Genotoxicity assessment of per- and polyfluoroalkyl substances mixtures in human liver cells (HepG2)

Per- and polyfluoroalkyl substances (PFAS) are ubiquitous, toxic, and persistent environmental chemicals of concern that have been widely detected in all environmental matrices including human biological fluids. Although humans are exposed to complex mixtures of PFAS, it remains uncertain whether the co-exposure to PFAS mixtures could induce genotoxic damage in humans. Hence, this study evaluated the combined genotoxicity of PFAS mixtures in a human cell line system.

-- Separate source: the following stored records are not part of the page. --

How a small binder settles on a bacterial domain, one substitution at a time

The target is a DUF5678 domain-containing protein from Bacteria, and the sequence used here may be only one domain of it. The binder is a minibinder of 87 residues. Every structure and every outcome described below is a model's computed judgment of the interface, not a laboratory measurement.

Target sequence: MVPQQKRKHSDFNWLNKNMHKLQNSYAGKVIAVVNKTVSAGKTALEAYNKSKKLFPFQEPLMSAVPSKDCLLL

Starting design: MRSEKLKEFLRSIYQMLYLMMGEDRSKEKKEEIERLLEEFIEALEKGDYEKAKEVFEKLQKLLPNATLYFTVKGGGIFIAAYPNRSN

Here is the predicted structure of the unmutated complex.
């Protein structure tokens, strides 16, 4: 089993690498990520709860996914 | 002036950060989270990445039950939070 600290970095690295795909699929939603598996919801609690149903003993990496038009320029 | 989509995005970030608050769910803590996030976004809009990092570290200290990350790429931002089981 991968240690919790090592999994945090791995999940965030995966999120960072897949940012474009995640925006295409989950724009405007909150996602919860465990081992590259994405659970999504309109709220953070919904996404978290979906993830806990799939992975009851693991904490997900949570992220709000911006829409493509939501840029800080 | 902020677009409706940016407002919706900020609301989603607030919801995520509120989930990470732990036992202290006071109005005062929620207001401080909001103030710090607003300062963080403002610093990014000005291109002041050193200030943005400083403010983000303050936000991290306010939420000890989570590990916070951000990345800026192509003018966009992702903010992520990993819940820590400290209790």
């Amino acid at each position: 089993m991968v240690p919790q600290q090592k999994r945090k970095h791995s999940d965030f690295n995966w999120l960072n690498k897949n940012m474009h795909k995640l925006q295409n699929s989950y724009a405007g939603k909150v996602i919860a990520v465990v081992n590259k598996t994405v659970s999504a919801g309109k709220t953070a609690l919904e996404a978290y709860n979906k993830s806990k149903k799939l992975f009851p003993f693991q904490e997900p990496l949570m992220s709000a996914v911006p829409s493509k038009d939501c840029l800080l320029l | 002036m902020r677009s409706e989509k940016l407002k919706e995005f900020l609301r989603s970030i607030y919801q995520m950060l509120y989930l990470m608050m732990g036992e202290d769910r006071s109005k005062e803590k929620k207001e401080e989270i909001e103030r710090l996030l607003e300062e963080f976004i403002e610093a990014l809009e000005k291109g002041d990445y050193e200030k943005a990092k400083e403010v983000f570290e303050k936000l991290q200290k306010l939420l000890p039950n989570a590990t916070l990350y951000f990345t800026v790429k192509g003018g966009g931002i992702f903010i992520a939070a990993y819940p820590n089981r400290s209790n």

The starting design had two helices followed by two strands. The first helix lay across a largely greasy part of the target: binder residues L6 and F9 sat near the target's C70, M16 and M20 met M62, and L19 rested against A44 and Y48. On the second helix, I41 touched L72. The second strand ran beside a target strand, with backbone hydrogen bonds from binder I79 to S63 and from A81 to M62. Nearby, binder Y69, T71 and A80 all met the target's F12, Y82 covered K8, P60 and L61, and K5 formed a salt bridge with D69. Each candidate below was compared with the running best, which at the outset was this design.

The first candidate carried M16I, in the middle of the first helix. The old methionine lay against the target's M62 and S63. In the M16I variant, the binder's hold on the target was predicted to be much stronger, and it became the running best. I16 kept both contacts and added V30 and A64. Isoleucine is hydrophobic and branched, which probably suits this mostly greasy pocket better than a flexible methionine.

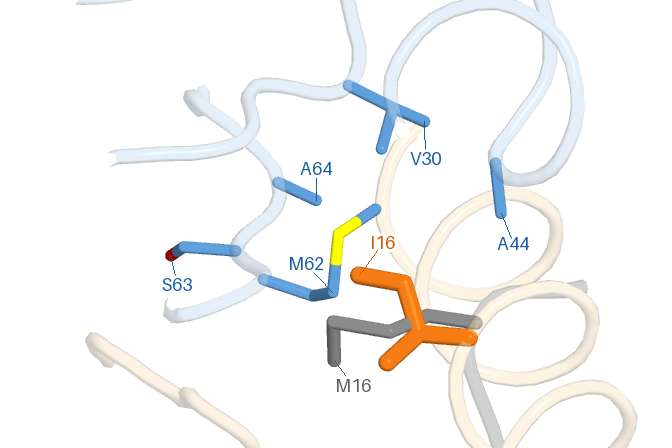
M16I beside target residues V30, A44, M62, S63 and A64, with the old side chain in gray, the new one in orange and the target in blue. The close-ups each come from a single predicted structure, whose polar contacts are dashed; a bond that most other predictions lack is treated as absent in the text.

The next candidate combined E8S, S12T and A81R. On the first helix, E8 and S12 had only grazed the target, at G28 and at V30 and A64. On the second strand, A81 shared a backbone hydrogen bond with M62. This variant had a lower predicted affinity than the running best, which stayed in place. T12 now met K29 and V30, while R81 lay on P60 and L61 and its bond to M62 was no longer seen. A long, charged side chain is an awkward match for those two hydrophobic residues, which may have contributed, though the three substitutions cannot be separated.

To assess the possible genotoxic damage caused by human exposure to PFAS and their mixtures, we investigated their potential to induce cytotoxicity (cell viability) and genotoxicity (DNA damage) in a human liver cell line (HepG2). The selected PFAS include perfluorononanoic acid (PFNA), perfluorooctane sulfonic acid (PFOS), perfluorodecanoic acid (PFDA), perfluorooctanoic acid (PFOA), and perfluorohexane sulfonic acid (PFHxS). The interaction toxicities of these PFAS in binary mixtures were also determined using the additive index approach. The results revealed that exposure to PFNA, PFOS, PFDA, PFOA, and PFHxS singly and in binary mixtures induced a concentration-dependent decrease in cell viability. The additive index values indicated that the binary mixtures of PFOS + PFNA, PFOS + PFDA, and PFOS + PFOA displayed synergistic interaction, whereas the binary mixtures of PFOS + PFHxS, PFOA + PFNA, PFOA + PFDA, and PFOA + PFHxS behaved additively. Using the alkaline Comet assay, the potential of PFAS and their mixtures to induce DNA damage was evaluated based on a 1:1 ratio of the concentration of respective compounds required to produce a 1/10th of effective concentrations causing 50 % inhibition in cell viability (EC50). The results revealed that exposure to PFNA, PFOS, PFDA, PFOA, and PFHxS singly and in binary mixtures (PFOS + PFNA, PFOS + PFDA, PFOS + PFOA, PFOS + PFHxS, PFOA + PFNA, PFOA + PFDA, and PFOA + PFHxS) caused a moderate increase in cellular DNA damage, but no dose-response relationship was observed. Overall, this study indicates that the tested PFAS causes a concentration-dependent decrease in cell viability and only a modest increase in cellular DNA damage under these conditions.